Copy out all lines in the data below containing the string "Aspergillus".

= Beginning of Section =

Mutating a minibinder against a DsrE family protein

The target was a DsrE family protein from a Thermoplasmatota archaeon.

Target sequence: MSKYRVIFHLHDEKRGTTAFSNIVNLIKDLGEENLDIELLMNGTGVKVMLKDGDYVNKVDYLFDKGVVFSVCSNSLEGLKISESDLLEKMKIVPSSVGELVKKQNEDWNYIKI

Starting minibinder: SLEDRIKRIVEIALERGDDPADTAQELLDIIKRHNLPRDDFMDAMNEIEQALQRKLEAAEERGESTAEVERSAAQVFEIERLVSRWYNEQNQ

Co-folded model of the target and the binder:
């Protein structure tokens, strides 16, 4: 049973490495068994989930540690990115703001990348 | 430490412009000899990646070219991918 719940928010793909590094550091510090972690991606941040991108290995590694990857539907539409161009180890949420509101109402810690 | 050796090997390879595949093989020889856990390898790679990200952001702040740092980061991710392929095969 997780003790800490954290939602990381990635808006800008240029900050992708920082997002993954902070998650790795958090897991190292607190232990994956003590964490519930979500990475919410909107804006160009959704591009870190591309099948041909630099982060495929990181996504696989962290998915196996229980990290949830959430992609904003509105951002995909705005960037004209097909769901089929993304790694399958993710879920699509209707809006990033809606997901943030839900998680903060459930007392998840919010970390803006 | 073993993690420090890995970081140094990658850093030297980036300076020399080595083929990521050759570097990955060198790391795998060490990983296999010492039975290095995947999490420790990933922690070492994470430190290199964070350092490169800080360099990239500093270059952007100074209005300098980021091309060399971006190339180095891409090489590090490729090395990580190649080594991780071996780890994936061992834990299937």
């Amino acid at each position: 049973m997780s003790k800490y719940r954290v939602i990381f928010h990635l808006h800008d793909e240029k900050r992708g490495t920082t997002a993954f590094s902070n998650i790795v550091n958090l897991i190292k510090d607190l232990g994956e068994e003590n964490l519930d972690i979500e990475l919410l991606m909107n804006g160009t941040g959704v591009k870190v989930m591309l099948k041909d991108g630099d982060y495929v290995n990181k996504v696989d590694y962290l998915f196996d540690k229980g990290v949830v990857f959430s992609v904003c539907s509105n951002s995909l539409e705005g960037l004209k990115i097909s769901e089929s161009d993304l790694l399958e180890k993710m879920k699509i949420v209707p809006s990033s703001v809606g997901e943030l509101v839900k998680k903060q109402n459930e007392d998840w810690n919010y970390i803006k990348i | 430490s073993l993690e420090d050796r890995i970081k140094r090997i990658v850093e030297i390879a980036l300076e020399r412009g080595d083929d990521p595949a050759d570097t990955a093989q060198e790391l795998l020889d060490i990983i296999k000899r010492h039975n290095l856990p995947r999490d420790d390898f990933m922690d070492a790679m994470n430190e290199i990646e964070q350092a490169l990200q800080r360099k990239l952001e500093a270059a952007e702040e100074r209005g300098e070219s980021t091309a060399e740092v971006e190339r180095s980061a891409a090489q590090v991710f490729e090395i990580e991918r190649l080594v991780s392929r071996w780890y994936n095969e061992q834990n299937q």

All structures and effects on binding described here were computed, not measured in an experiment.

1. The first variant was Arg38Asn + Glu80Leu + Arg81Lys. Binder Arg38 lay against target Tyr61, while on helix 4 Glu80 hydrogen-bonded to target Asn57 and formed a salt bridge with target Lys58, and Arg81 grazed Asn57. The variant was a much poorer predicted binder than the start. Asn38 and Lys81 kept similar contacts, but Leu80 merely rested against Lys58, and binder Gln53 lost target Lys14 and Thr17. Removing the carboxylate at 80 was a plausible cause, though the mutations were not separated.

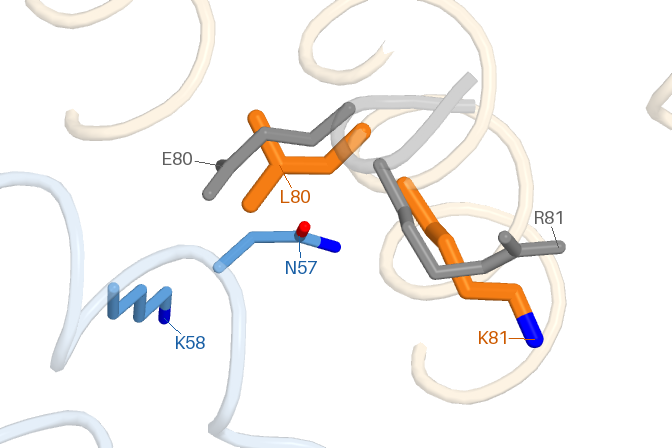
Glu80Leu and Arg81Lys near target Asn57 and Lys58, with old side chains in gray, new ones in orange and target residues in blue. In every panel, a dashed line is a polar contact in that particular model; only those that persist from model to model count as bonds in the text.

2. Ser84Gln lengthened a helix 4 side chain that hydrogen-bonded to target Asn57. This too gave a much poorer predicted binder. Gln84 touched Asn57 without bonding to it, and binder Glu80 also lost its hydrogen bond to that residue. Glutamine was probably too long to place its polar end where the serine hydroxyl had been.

= End of Section =
= Beginning of Section =

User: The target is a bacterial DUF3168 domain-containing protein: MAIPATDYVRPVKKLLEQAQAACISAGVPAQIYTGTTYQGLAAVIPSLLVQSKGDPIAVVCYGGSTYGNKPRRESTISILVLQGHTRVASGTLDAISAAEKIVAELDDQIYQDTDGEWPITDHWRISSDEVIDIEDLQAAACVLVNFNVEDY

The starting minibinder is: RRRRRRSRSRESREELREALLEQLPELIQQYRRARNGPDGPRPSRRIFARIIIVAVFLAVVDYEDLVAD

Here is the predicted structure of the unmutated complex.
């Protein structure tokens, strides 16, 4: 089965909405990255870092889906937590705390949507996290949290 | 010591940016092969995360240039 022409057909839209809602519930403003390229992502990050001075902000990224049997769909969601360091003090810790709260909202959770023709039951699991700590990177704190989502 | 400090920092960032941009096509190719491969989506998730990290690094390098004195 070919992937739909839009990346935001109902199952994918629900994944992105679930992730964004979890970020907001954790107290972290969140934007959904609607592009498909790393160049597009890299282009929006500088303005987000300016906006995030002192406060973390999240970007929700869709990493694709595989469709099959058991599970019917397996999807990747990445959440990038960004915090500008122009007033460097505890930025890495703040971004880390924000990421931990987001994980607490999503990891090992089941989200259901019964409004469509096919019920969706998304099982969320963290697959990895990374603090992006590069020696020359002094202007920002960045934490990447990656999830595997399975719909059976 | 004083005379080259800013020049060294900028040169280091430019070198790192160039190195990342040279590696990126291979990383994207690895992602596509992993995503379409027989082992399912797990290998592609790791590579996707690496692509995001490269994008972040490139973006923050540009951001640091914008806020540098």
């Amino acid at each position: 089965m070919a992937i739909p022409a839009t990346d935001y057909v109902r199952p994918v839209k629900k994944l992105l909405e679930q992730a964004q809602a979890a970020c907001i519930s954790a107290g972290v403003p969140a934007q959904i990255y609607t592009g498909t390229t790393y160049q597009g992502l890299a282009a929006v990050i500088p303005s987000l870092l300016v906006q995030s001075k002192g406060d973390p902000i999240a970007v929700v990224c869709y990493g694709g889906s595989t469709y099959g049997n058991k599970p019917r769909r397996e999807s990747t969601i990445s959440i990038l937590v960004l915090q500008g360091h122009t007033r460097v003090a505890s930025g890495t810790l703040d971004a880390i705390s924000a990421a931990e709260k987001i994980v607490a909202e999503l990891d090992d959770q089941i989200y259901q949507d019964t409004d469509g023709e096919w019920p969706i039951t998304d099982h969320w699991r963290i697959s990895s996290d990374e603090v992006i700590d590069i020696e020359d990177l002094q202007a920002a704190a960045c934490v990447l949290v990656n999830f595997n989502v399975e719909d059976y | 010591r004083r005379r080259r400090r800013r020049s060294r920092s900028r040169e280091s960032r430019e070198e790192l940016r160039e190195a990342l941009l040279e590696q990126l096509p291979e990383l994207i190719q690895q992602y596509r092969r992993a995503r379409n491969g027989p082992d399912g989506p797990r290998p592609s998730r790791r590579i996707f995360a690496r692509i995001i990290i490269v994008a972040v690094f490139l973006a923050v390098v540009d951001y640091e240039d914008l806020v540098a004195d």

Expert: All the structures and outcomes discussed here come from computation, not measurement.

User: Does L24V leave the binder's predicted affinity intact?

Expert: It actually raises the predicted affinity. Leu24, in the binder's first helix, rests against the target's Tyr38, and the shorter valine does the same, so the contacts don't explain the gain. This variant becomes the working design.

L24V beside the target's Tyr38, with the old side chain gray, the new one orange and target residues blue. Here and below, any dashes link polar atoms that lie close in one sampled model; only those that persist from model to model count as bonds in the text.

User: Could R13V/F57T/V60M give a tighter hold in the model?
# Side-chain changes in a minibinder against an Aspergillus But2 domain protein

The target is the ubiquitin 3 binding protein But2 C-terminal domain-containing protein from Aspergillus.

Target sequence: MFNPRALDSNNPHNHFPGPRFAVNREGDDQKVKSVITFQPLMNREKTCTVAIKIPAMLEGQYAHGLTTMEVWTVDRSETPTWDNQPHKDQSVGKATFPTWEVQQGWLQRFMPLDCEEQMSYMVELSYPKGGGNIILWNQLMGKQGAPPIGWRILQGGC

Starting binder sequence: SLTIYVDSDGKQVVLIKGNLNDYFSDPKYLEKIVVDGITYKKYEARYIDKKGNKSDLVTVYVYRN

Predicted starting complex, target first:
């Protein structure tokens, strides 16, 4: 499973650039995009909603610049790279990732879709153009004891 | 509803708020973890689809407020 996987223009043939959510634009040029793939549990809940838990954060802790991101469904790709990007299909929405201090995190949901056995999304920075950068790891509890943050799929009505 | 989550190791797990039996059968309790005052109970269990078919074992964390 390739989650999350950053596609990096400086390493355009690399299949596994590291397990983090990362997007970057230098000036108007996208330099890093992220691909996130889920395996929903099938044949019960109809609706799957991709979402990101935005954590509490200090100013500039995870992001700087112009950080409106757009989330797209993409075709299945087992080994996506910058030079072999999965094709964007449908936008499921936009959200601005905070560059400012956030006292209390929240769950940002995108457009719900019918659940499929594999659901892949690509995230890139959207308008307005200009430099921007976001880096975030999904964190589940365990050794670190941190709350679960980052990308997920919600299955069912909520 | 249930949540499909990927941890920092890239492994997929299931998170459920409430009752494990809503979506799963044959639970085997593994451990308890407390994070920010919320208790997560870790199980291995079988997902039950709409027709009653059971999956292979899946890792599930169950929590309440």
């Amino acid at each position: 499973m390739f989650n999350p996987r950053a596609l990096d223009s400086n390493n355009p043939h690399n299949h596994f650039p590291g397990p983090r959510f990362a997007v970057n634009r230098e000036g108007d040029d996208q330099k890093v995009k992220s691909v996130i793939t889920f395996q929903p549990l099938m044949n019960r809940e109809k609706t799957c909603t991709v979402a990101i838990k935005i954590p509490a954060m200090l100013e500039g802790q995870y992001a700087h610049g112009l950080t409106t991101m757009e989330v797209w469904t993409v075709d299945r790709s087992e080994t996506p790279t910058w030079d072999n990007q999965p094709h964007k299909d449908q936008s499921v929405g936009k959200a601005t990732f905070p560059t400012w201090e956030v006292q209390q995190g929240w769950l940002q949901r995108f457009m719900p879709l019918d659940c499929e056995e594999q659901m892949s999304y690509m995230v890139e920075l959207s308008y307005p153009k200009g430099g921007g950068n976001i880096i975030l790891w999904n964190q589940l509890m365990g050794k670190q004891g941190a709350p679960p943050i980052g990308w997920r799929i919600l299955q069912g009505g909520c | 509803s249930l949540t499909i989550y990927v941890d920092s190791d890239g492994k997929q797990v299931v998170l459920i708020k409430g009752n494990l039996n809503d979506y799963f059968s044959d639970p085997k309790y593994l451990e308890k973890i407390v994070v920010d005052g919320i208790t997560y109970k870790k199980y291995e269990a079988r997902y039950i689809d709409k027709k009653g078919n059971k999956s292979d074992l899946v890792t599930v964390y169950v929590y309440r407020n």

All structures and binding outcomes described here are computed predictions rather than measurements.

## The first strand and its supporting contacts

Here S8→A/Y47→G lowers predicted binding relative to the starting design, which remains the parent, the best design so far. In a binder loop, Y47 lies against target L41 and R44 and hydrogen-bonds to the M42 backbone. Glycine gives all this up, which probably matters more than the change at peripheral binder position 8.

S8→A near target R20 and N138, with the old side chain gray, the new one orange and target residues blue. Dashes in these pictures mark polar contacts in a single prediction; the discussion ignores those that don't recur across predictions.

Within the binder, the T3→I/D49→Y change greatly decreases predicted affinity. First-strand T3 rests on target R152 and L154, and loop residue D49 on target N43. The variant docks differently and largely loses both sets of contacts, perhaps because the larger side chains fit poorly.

= End of Section =
= Beginning of Section =

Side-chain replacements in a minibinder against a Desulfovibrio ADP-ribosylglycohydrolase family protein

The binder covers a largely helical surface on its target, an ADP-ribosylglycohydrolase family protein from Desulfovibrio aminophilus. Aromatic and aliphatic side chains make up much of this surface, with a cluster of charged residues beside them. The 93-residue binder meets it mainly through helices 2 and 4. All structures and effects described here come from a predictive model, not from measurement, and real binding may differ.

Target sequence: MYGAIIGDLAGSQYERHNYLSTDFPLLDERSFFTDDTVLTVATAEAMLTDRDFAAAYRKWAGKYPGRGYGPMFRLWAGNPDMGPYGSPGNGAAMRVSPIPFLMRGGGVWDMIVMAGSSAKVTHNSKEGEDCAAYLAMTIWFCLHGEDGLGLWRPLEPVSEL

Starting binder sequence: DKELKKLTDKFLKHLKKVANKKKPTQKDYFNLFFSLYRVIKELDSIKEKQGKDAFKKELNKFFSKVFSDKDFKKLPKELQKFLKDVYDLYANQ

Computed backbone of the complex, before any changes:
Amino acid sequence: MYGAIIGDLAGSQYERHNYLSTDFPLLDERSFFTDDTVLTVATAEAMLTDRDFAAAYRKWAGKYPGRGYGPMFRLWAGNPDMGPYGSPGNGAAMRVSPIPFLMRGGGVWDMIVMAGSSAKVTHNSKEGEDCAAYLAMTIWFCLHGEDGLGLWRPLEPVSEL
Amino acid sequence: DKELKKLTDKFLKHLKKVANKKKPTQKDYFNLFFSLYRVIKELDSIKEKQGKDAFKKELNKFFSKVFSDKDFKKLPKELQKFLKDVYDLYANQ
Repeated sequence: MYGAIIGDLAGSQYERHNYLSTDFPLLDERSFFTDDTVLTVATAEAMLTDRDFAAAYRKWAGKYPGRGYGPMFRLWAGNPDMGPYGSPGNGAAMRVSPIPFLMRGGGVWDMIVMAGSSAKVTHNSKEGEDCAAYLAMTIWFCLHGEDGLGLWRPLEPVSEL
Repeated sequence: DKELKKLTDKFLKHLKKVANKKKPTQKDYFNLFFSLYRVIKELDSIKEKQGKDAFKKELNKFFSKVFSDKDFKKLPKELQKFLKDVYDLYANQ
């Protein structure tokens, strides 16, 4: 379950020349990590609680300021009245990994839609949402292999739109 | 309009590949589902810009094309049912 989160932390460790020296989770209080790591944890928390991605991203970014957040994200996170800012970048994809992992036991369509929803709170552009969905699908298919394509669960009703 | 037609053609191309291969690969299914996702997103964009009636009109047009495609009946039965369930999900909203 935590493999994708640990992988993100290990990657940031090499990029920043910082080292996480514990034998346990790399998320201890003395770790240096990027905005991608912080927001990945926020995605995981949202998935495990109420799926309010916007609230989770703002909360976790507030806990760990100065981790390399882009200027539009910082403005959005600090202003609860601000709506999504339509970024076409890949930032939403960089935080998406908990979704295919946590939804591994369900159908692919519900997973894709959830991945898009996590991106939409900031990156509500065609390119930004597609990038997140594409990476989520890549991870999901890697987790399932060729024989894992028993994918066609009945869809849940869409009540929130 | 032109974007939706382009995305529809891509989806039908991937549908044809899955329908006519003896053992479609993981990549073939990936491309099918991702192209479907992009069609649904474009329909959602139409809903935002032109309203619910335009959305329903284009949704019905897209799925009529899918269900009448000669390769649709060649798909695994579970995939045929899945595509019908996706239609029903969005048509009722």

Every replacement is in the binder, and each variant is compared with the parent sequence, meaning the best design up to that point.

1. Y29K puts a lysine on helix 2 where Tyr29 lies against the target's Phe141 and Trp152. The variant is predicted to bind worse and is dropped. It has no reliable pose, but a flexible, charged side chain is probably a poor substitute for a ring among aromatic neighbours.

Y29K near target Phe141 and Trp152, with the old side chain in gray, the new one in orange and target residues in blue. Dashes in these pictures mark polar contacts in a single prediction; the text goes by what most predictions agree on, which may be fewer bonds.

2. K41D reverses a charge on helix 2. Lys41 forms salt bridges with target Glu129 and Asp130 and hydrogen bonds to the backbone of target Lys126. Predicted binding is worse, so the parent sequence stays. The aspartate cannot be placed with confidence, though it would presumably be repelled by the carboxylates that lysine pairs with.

= End of Section =

▸ Solution:
# Side-chain changes in a minibinder against an Aspergillus But2 domain protein
The target is the ubiquitin 3 binding protein But2 C-terminal domain-containing protein from Aspergillus.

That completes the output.